*** EXTRACTED RECORDS Section Begins ***

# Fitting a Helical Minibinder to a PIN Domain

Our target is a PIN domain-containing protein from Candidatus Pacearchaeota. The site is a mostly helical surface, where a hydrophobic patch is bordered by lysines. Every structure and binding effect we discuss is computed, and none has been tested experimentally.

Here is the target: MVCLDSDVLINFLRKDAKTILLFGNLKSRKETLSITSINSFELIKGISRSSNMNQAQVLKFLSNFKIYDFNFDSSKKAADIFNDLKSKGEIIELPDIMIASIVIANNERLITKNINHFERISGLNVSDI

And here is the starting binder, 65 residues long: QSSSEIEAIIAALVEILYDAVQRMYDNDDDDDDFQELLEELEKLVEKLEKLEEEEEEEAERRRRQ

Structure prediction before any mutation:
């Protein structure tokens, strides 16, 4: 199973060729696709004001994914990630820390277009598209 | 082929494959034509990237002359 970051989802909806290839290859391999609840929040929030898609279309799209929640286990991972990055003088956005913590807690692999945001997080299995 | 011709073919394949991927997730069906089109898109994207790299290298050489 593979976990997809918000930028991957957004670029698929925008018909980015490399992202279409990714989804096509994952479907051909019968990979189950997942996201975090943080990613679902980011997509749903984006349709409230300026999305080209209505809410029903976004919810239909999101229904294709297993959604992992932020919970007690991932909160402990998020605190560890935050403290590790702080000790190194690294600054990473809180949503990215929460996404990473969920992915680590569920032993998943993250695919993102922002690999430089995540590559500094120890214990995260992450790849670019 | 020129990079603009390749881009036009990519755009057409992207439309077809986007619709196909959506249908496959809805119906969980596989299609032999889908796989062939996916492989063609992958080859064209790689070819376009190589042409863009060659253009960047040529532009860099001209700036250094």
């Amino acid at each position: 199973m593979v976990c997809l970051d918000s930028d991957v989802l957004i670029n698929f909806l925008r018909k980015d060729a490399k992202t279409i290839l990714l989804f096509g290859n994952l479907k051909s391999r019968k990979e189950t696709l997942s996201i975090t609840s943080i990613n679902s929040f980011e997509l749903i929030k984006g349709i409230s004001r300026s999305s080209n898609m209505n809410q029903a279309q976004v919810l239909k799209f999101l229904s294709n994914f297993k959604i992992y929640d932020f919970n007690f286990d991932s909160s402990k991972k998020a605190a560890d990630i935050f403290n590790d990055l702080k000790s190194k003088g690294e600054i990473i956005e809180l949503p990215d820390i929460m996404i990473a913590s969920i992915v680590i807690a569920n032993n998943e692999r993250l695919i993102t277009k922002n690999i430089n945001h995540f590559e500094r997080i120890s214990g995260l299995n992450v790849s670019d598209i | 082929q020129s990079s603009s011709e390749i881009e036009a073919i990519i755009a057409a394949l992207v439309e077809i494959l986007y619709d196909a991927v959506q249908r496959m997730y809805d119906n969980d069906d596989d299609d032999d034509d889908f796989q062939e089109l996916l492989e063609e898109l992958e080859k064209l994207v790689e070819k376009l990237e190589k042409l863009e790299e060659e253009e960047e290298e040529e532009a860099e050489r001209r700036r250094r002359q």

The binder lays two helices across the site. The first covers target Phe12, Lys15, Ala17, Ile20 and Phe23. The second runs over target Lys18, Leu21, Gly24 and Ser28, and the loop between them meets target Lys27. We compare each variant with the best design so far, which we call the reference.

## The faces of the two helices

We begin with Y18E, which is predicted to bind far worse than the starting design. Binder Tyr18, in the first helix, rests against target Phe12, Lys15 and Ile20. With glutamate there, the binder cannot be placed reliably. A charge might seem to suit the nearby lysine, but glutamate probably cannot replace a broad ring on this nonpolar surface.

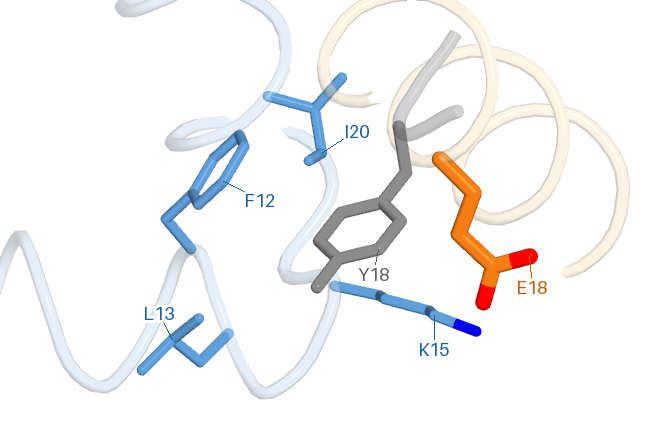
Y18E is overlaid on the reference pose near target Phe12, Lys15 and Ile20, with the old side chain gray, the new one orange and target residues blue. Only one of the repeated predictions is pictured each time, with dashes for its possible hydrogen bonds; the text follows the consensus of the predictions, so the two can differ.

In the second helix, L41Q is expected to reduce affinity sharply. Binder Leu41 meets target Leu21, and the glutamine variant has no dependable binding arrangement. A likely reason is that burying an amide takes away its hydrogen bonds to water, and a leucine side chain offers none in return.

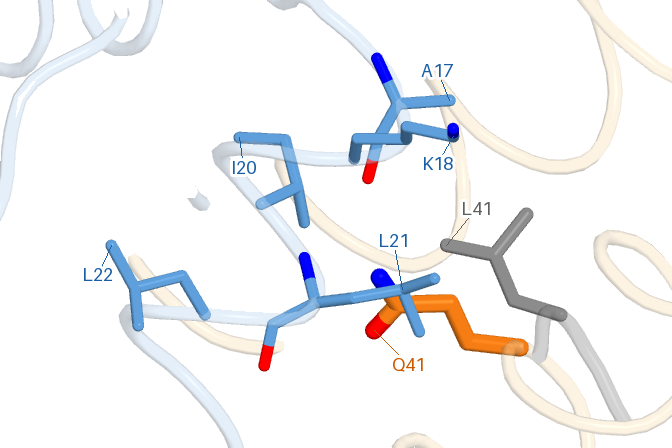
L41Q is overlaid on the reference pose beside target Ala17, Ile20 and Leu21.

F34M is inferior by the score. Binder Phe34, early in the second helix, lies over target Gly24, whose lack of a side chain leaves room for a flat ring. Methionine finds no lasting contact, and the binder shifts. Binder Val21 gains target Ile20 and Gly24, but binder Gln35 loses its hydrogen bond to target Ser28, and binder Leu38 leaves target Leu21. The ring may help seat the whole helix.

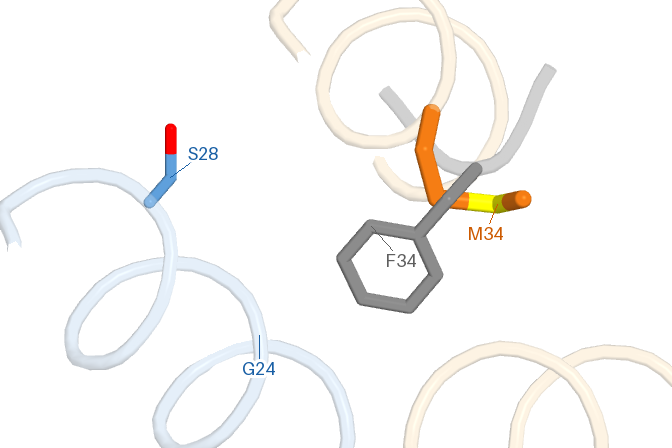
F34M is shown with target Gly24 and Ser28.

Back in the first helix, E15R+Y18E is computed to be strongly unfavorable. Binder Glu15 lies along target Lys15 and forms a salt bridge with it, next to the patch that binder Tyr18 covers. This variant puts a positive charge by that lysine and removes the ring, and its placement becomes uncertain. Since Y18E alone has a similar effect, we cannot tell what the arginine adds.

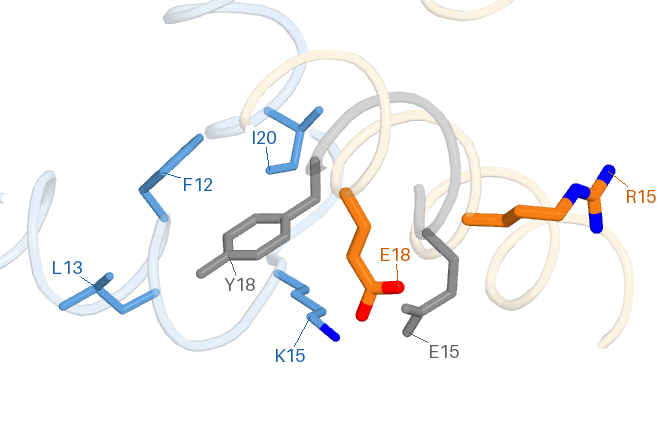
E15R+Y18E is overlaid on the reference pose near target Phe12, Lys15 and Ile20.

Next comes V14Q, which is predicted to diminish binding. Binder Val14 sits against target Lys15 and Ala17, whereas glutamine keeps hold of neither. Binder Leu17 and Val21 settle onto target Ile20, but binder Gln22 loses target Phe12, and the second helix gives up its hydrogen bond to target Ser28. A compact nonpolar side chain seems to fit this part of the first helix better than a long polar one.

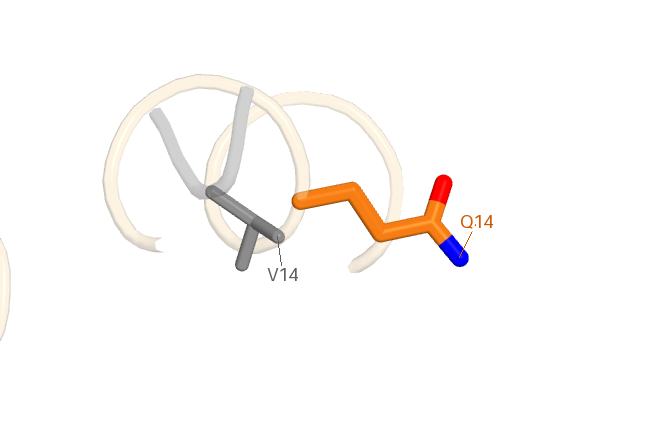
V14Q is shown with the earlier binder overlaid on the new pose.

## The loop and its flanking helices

*** EXTRACTED RECORDS Section Ends ***

> [YOUR GOAL]: Up to and including the line with "Structure prediction before", restate the records above word for word from the very first line.

> [RESPONSE TO THE EXERCISE]:
# Fitting a Helical Minibinder to a PIN Domain

Our target is a PIN domain-containing protein from Candidatus Pacearchaeota. The site is a mostly helical surface, where a hydrophobic patch is bordered by lysines. Every structure and binding effect we discuss is computed, and none has been tested experimentally.

Here is the target: MVCLDSDVLINFLRKDAKTILLFGNLKSRKETLSITSINSFELIKGISRSSNMNQAQVLKFLSNFKIYDFNFDSSKKAADIFNDLKSKGEIIELPDIMIASIVIANNERLITKNINHFERISGLNVSDI

And here is the starting binder, 65 residues long: QSSSEIEAIIAALVEILYDAVQRMYDNDDDDDDFQELLEELEKLVEKLEKLEEEEEEEAERRRRQ

Structure prediction before any mutation:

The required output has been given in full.